De nombreux patients estiment que la nouvelle formule de ce médicament, destiné aux malades de la thyroïde, provoque d'importants effets secondaires.
Un soulagement pour les patients en colère ? Le laboratoire Merck, qui commercialise le Levothyrox, a annoncé mardi 6 novembre que l'ancienne formule de son médicament resterait disponible "tout au long de 2019", pour les patients disposant d'une ordonnance. Mais moins de 50 000 boîtes seront mises à disposition par mois.
Ce volume correspond "aux volumes mis à disposition en 2018" et aux "besoins des patients", estime Valérie Leto, pharmacienne responsable de Merck France. Elle estime que cette période de disponibilité doit être "transitoire" et "permettre aux patients de trouver une solution alternative pérenne".
De nombreux patients accusent la nouvelle formule, mise sur le marché l'an dernier, de causer d'importants effets secondaires. Lundi, le tribunal de grande instance de Toulouse, saisi par 48 de ces patients, a condamné Merck à leur mettre à disposition l'ancienne formule du médicament et ordonné une expertise médicale pour déterminer "en quoi la nouvelle formule diffère de l'ancienne".
Le TGI de Toulouse a ordonné lundi, pour la première fois sur le fond dans le dossier du Levothyrox, à des experts d'examiner des patients disant souffrir d'effets secondaires après la prise de la nouvelle formule du médicament, a-t-on appris de sources concordantes.
"C'est une décision extrêmement sage avant de se prononcer sur la demande d'indemnisation. C'est la première fois que l'on va analyser cette affaire sur le fond", a indiqué à l'AFP Me Jacques Lévy, qui représente 42 patients ayant assigné le 10 septembre le laboratoire Merck.
Ces patients réclament notamment des indemnités pour préjudice d'anxiété et préjudice moral.
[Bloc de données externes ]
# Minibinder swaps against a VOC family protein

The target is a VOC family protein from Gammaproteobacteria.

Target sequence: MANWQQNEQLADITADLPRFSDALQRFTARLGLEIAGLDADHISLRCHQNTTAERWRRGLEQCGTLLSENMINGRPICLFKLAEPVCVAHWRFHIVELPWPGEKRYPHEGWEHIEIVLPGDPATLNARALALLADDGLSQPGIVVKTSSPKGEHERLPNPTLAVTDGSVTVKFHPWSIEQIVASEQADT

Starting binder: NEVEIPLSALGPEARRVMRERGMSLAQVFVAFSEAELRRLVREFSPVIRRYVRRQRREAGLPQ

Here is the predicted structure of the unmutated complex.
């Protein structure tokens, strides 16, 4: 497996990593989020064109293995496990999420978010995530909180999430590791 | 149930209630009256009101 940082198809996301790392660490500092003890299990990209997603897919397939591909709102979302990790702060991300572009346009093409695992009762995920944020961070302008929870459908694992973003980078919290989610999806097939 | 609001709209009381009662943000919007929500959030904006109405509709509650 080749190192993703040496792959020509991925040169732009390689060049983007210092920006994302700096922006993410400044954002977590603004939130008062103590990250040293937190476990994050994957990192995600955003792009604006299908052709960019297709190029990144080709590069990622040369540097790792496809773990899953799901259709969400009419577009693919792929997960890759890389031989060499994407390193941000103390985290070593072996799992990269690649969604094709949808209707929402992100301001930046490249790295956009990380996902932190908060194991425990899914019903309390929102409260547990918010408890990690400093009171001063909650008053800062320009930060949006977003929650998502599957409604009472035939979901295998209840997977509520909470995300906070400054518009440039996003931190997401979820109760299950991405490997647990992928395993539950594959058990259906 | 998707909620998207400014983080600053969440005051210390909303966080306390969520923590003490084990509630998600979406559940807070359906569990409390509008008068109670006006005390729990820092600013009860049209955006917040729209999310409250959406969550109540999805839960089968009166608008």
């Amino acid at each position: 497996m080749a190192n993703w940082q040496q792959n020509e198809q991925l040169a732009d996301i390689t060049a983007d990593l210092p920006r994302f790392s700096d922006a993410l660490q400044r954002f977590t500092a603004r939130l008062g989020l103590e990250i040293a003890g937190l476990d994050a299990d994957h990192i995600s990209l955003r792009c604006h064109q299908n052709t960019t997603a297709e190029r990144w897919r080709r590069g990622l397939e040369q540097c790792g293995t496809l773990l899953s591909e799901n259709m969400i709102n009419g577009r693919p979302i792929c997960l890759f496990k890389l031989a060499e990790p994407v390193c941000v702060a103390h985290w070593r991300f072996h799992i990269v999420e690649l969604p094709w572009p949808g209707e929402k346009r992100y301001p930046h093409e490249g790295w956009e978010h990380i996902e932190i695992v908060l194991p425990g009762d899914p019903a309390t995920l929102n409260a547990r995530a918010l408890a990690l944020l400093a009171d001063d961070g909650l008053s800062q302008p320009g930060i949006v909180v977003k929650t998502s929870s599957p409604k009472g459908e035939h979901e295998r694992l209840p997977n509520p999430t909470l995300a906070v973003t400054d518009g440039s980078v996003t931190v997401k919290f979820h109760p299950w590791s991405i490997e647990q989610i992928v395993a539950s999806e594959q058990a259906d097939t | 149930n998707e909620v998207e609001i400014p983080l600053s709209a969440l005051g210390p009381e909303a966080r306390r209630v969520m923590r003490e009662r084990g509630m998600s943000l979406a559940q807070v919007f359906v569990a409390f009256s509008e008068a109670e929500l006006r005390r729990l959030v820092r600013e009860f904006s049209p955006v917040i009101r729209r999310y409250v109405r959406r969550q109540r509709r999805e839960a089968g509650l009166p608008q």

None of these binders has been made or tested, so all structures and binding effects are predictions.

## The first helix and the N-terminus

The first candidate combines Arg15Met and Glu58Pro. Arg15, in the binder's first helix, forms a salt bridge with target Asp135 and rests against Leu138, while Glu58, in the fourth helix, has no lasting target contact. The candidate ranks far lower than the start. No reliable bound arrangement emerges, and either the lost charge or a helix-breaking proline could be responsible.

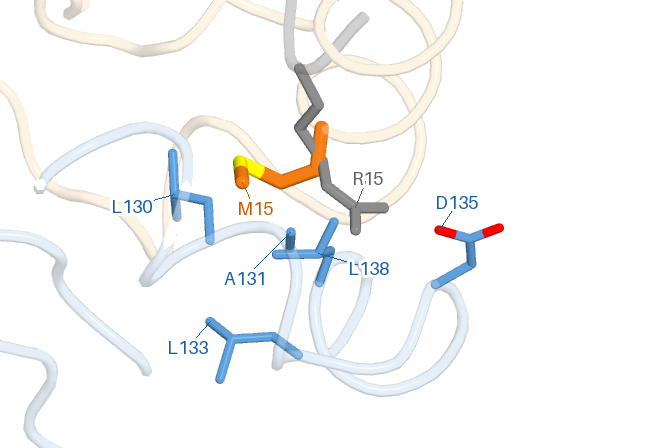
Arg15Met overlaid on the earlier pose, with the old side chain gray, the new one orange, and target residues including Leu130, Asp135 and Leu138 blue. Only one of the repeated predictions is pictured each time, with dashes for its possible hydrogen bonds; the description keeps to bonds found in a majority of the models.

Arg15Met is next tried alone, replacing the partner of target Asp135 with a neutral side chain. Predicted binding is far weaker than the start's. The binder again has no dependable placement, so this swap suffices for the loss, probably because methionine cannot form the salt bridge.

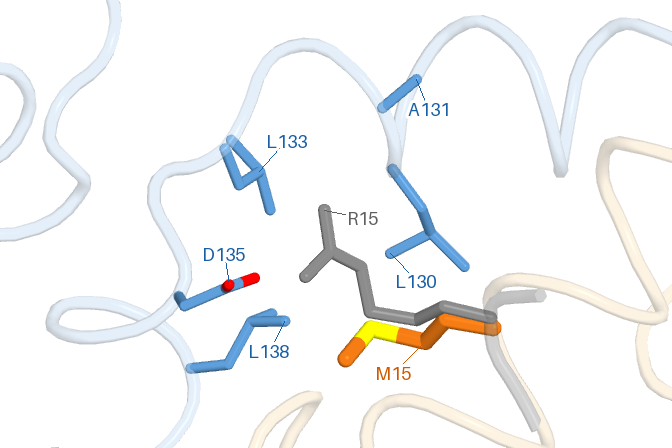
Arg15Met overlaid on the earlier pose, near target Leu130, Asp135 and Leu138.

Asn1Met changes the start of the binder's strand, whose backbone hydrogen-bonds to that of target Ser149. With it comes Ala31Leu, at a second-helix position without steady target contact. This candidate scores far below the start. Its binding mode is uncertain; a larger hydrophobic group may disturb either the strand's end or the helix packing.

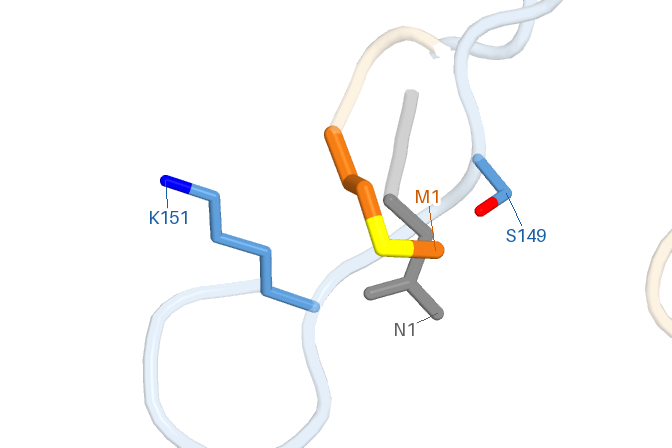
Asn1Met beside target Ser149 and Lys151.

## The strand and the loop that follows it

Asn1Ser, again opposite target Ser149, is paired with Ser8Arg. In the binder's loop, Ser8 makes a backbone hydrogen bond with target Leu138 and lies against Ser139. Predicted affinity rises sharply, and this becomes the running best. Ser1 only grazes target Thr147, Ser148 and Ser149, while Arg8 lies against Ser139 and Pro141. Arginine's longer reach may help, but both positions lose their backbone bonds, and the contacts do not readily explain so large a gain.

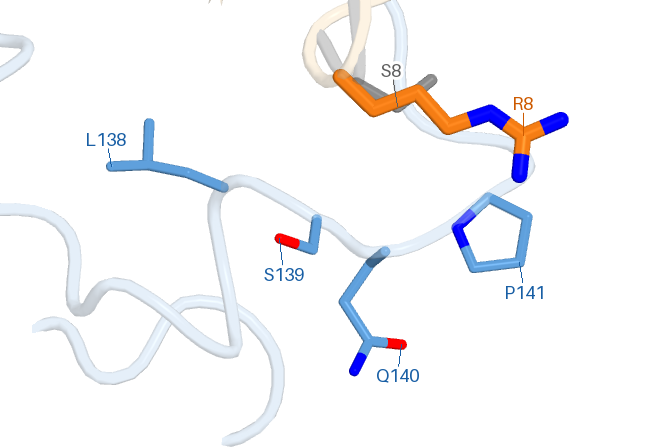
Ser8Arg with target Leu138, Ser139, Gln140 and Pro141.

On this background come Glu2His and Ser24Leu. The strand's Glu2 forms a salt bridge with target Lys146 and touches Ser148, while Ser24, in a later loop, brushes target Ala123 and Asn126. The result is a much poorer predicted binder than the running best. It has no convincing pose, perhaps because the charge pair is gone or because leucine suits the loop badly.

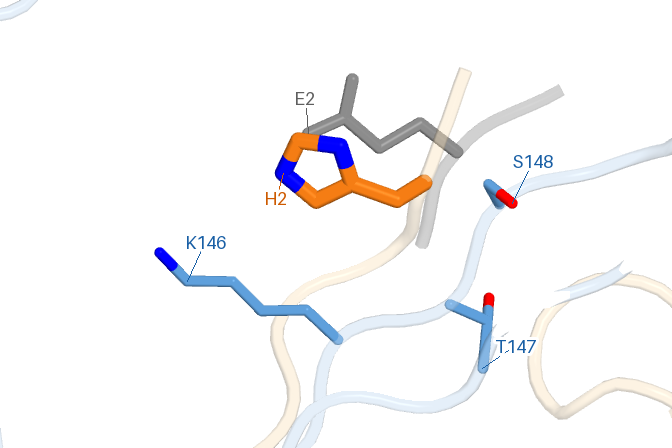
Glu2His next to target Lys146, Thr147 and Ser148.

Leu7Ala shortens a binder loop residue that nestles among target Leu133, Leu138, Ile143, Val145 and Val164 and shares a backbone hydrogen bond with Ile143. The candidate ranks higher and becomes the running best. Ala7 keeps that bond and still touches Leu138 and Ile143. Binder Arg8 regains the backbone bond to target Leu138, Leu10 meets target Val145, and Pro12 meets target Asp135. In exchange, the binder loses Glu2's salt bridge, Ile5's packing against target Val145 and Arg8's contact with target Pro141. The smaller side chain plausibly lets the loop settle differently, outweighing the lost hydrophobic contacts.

Le Levothyrox, prescrit contre l'hypothyroïdie, a changé de formule en France en mars 2017. À partir de juillet et août, des milliers de patients ont commencé à signaler des effets secondaires parfois très invalidants : fatigue, maux de tête, insomnie, vertiges, douleurs articulaires et musculaires et chute de cheveux.
Dans leur jugement que s'est procuré l'AFP, les magistrats toulousains demandent notamment à trois experts médicaux "d'expliquer en quoi le Levothyrox nouvelle formule diffère de l'ancienne formule, quels étaient les effets attendus et dire s'il est possible d'expliquer les symptômes rapportés (...) et s'ils étaient évitables par une adaptation thérapeutique adéquate".
"séquelles"
Ils enjoignent également, avant de se prononcer sur les préjudices moral et d'anxiété, de déterminer si la nouvelle formule "a aggravé des symptômes existants" ou en a créé de nouveaux et de décrire les éventuelles "séquelles".
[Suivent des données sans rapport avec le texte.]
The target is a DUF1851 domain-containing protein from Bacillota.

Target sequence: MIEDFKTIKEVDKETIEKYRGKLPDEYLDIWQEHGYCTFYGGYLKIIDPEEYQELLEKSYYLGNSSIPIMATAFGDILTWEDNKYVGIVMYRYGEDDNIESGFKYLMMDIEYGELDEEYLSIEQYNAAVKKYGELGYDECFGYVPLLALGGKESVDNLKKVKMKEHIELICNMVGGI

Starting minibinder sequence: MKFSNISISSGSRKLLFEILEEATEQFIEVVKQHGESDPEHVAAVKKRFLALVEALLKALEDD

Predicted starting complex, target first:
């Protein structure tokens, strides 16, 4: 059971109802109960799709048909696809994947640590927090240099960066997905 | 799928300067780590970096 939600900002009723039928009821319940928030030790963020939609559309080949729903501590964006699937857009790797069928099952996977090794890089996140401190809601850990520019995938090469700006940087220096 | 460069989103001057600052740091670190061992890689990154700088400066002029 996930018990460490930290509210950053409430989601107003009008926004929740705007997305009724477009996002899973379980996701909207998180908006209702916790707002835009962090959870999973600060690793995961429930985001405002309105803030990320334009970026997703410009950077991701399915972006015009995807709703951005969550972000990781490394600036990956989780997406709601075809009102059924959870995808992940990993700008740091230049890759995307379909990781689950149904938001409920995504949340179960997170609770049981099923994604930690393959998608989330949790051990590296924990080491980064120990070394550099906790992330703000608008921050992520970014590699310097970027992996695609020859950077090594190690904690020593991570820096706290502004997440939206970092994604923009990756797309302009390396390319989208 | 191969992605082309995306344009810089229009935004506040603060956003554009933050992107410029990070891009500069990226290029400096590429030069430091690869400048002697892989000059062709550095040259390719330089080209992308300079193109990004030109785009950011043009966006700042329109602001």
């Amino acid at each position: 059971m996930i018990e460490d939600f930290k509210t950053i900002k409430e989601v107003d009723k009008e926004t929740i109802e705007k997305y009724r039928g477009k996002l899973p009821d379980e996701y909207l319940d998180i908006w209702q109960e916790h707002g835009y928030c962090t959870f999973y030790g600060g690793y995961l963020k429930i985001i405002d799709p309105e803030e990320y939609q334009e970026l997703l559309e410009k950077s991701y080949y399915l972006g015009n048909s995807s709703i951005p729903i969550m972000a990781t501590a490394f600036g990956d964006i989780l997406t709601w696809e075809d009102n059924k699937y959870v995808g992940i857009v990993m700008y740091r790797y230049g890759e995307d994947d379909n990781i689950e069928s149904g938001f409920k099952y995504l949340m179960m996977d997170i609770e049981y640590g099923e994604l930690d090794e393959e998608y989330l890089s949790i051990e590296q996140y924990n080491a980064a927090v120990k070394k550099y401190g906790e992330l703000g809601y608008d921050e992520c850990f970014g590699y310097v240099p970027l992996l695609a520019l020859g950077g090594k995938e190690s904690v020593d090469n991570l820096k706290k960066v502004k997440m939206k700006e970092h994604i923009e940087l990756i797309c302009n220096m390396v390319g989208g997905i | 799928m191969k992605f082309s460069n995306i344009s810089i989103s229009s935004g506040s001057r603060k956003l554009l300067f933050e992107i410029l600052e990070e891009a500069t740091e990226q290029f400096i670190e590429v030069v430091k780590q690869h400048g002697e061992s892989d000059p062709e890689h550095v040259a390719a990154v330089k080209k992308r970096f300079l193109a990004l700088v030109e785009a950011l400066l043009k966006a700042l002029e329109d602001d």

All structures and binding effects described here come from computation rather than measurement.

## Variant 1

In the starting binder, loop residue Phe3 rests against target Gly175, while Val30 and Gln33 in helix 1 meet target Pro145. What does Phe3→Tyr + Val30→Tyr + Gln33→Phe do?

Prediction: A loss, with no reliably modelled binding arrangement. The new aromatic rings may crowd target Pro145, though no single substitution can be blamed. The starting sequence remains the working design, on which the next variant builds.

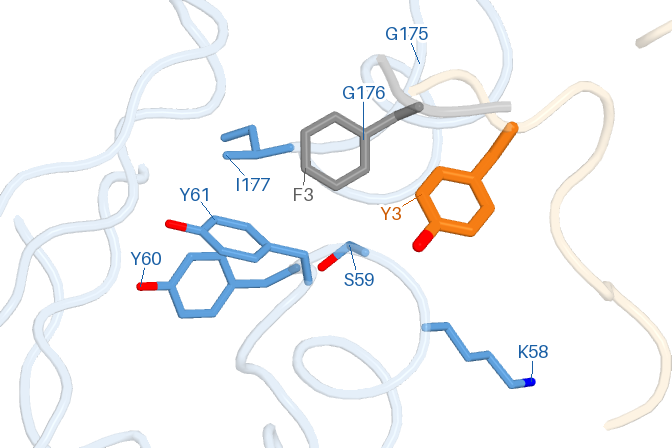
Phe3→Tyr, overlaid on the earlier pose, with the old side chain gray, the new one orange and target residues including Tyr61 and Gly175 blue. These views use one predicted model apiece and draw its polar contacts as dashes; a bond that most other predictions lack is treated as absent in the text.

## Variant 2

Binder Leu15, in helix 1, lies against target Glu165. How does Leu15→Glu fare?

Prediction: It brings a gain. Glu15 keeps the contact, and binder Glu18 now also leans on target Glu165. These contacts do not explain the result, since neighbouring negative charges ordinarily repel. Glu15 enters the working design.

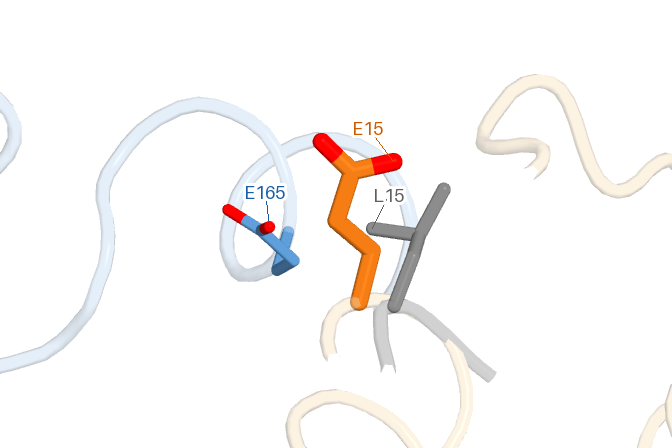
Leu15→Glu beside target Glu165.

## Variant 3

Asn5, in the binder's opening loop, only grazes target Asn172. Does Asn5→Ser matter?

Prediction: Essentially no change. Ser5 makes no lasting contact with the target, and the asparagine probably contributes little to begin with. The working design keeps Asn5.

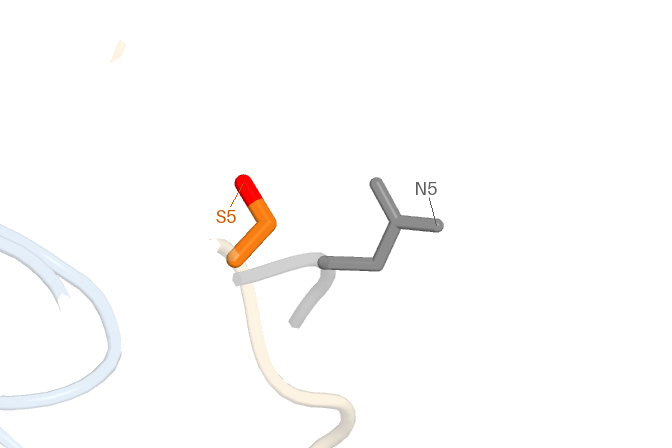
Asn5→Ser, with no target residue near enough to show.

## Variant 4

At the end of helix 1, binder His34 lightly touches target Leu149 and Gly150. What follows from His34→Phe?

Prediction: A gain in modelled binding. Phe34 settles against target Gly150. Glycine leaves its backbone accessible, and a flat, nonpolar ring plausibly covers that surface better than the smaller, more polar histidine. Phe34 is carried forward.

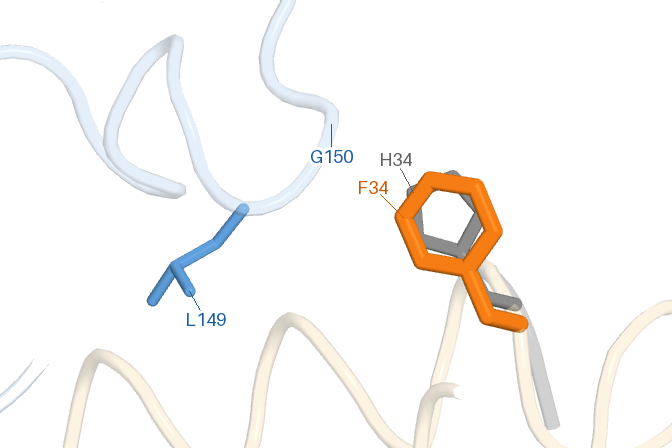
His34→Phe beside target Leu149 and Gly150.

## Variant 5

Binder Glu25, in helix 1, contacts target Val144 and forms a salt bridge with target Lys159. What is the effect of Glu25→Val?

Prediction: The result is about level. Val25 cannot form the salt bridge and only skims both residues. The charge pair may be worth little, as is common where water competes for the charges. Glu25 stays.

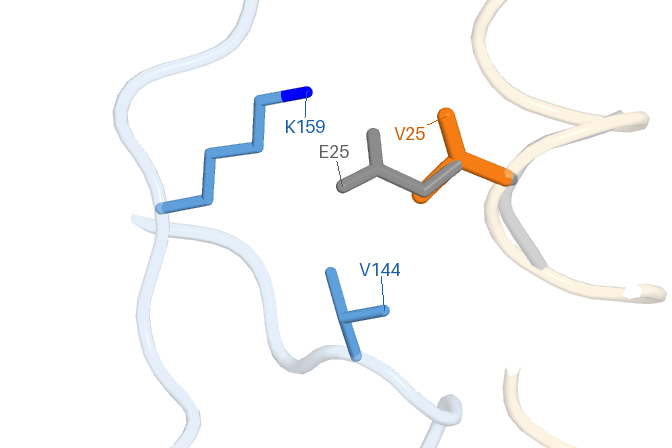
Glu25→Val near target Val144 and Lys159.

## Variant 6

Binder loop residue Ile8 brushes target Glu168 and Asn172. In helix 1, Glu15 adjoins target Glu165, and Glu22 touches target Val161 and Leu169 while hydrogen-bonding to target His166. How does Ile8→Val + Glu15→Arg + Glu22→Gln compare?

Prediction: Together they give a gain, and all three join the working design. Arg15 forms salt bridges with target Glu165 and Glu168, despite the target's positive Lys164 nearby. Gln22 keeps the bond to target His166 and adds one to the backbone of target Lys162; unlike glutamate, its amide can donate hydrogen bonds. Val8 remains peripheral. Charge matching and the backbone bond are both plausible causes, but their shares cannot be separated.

"Aucun préjudice n'est établi à ce stade", souligne de son côté le laboratoire Merck dans un communiqué de presse envoyé à l'AFP.
"Une expertise médicale, à laquelle Merck ne s'est jamais opposé, est un prérequis indispensable à toute demande d'indemnisation pour analyser l'état de santé de chacun des plaignants et pour évaluer s'il y a un lien de causalité avec le médicament", précise le directeur juridique du Groupe Merck, Florent Bensadoun, dans son texte.
Le juriste affirme "que la qualité de (la) nouvelle formule a été confirmée à plusieurs reprises par les Autorités de santé".
"Le tribunal a tenu compte des arguments de Merck qui rappelait qu'il existait des alternatives thérapeutiques pérennes", indique encore M. Bensadoun précisant que les juges ont "limité l'obligation de mise à disposition de Levothyrox ancienne formule (Euthyrox), sous astreinte de 500 euros, à une durée de 3 mois à compter du 1er janvier 2019".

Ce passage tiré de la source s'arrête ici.